Our normal process for new estate planning clients is to have them complete an Estate Planning Questionnaire. Normally, most of the questions on this form arouse no comments. However one question often does pique the interest of married clients; that is the question of whether as a married couple they have ever lived in Arizona, California, Idaho, Louisiana, Nevada, New Mexico, Texas, Washington or Wisconsin.
We ask because these states, known as “community property states,” treat marital property far differently than the other 41 states and that treatment lasts even if the couple moves to a “separate property state” like Pennsylvania.
In Texas, for example, if John and Marsha are married and John earns $200,000.00 during the marriage, then those earnings are owned 50% by John and 50% by Marsha. If those earnings are put into a bank account titled solely to John or used to buy a property titled solely in John’s name, both the bank account and the property would be owned 50% by John and 50% by Marsha. John and Marsha would each own an “equal undivided interest” that either could pass by their will. In Pennsylvania, in contrast, the earnings, the bank account solely titled to John, and the real estate solely titled to John would only be owned by John – those assets would pass by his will or by intestacy.

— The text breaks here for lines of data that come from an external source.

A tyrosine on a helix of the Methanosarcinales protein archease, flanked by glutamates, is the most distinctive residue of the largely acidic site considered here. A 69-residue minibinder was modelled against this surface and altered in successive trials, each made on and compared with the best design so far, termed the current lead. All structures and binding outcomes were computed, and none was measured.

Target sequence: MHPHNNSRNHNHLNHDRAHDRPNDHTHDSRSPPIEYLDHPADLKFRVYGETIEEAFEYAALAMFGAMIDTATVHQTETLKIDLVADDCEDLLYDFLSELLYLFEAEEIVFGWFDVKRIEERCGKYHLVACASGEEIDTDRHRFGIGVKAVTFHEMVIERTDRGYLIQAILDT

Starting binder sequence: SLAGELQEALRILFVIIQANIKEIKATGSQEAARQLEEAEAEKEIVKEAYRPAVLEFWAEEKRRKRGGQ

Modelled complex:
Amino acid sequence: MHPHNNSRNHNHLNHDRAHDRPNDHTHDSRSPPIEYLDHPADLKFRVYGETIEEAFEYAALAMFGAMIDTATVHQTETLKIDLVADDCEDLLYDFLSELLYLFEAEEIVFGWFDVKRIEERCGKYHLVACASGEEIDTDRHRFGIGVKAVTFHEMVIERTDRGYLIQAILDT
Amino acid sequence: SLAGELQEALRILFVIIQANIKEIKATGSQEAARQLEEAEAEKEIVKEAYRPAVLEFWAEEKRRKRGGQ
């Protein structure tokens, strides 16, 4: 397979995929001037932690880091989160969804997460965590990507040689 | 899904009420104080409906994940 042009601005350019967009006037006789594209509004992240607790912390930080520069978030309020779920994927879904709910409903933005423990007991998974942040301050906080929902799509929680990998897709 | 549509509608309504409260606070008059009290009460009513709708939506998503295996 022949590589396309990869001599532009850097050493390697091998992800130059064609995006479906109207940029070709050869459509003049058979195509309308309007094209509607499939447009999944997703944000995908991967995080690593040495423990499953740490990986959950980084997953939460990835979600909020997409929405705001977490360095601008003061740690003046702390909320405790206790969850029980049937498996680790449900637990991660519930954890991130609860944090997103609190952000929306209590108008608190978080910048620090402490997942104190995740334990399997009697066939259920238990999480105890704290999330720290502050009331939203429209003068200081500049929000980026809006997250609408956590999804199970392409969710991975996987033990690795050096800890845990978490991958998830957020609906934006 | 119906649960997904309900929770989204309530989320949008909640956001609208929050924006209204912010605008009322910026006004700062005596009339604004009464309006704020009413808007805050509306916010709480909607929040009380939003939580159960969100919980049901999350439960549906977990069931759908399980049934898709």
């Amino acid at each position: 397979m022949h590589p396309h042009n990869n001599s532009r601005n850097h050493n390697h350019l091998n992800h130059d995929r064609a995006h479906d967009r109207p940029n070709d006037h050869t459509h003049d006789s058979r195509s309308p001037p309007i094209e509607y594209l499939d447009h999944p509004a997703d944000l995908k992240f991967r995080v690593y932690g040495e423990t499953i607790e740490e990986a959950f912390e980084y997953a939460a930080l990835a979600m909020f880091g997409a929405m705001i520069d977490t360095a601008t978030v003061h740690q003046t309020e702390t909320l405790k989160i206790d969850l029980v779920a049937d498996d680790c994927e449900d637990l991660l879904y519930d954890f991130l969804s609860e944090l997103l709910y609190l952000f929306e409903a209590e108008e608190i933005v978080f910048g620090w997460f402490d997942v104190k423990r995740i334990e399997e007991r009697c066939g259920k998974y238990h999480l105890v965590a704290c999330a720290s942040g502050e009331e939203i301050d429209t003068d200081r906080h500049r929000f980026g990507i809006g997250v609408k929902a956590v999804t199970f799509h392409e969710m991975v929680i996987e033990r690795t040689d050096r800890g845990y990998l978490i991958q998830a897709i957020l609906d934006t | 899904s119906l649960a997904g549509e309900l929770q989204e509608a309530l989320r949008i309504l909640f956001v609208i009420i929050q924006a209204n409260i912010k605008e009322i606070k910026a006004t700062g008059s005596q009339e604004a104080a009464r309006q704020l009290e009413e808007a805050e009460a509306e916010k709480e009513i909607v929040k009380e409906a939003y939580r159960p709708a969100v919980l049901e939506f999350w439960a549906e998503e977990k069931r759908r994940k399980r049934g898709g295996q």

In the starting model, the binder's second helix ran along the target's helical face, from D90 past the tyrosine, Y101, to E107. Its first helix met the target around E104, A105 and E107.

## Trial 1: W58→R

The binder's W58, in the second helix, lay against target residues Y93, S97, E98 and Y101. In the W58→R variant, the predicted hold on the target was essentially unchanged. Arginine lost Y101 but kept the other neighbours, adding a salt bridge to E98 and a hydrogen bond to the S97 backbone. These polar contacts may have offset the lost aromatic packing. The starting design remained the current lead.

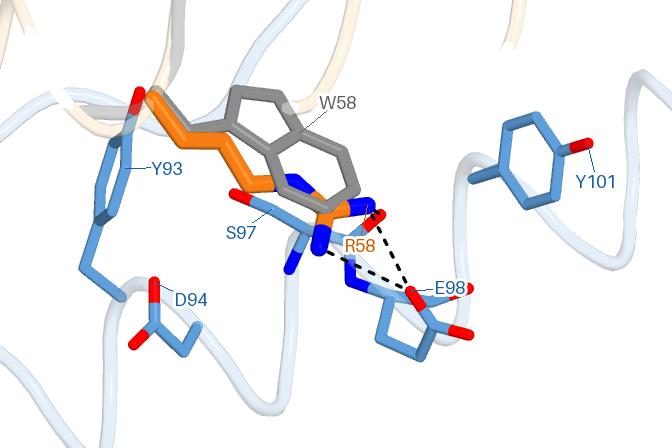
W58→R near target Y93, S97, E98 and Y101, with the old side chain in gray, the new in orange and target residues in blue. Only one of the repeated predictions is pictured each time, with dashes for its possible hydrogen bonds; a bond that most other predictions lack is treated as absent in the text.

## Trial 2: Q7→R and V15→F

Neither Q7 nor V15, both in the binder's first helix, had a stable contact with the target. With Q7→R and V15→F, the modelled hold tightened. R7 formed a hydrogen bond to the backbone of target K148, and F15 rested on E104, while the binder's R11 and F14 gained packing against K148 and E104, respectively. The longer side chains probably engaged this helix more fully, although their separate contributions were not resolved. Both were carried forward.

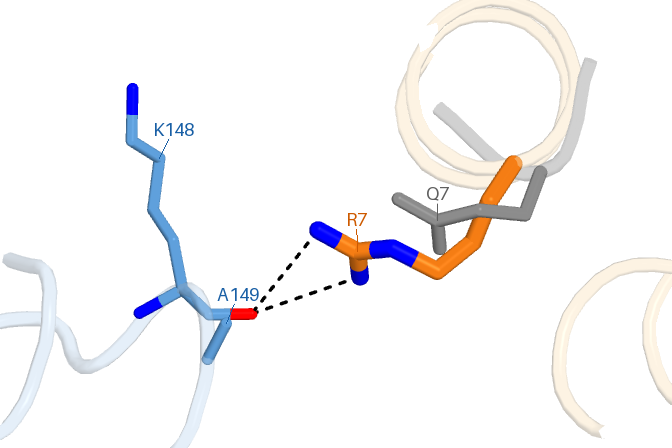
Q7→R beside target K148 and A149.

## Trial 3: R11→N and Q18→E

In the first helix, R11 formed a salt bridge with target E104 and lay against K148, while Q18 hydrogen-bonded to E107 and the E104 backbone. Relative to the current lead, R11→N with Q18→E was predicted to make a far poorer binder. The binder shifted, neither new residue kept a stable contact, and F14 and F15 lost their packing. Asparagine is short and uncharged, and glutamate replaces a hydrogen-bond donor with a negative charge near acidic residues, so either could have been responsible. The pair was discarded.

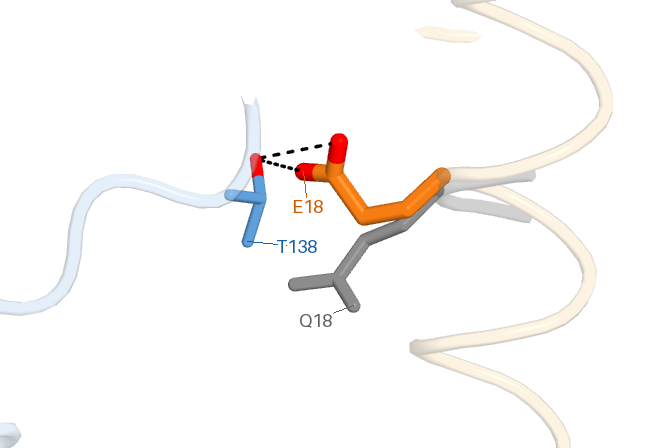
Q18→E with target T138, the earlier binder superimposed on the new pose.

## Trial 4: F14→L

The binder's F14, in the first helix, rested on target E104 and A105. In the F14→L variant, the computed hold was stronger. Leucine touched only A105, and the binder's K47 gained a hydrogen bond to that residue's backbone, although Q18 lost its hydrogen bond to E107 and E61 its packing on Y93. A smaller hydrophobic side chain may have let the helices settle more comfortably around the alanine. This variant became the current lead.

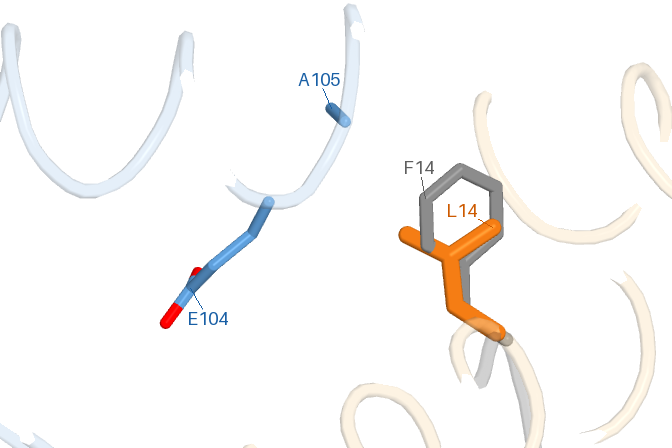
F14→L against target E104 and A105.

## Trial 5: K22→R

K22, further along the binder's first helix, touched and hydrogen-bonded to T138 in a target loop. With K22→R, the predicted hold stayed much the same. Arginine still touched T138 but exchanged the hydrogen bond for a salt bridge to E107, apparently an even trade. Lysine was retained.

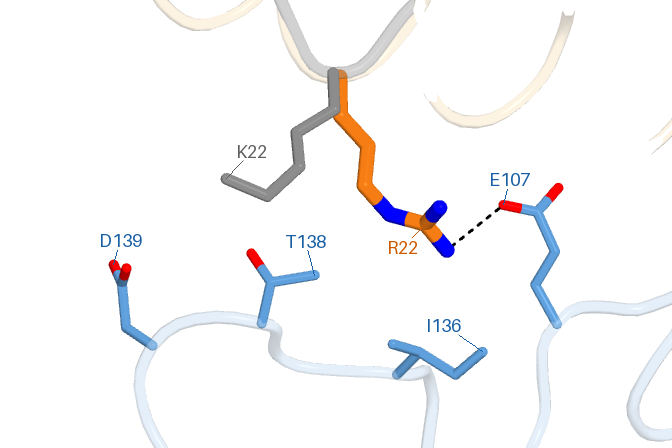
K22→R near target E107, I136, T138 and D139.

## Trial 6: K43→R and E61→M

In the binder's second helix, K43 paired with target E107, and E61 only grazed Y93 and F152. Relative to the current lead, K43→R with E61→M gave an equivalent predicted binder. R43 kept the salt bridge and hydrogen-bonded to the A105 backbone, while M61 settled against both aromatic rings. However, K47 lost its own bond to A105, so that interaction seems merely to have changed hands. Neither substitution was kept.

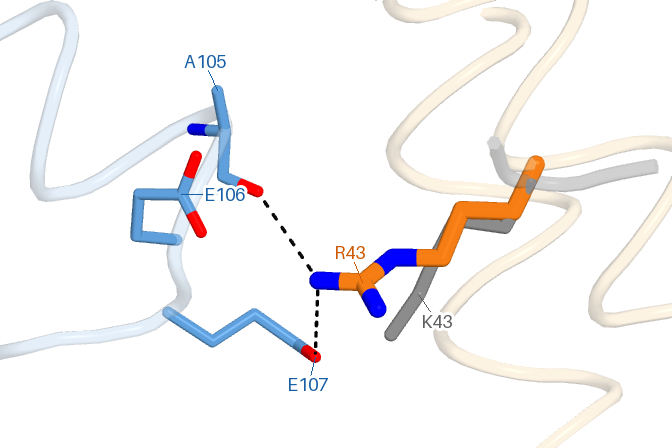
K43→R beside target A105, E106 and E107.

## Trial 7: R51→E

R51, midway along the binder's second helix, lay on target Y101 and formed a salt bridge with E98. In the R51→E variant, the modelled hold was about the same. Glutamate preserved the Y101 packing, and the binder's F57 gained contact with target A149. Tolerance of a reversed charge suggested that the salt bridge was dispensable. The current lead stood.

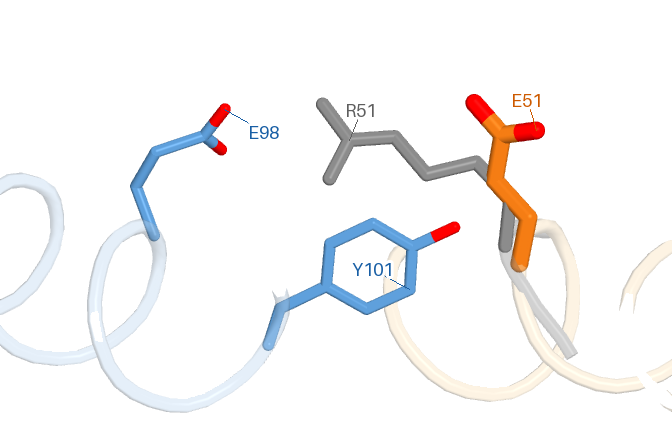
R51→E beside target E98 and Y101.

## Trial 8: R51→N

If John and Marsha move to Pennsylvania from Texas, the character of the ownership of the property does not change. A Pennsylvania estate planner would need to know this (hence the question on the Questionnaire). Absent this information, he might assume that one spouse, like John in our example, had a much larger estate than the other spouse (when the estates are probably much closer to equal), he could misadvise the couple on the effects of their estate plan (particularly if the couple have beneficiaries other than each other), and he could mis-administer the estate of either spouse after death (again, particularly if there are beneficiaries other than the surviving spouse).
Finally, community property has one major income tax advantage that can too easily be lost in the case of an interstate move. Upon the death of either spouse both halves (i.e., all) of the basis in the community property assets gets “stepped-up.” Lawyers have a tendency to do what they have done in the past, and a Pennsylvania lawyer might advise the couple to re-title the property as “tenants by the entireties” (the standard for a married couple in Pennsylvania). This re-titling would result in a step-up in only one half of the basis of the marital assets upon the death of the first spouse. Consequently, under most circumstances, it would result in a larger tax bill when the surviving spouse sells the property, a problem of real practical concern.
The larger lesson is this – people are often told that there wills are “moveable” documents that will “travel with them through life.” However, moving from state to state may have consequences on your overall estate plan and its effects on your loved ones. It is important that your new estate planner understands these consequences.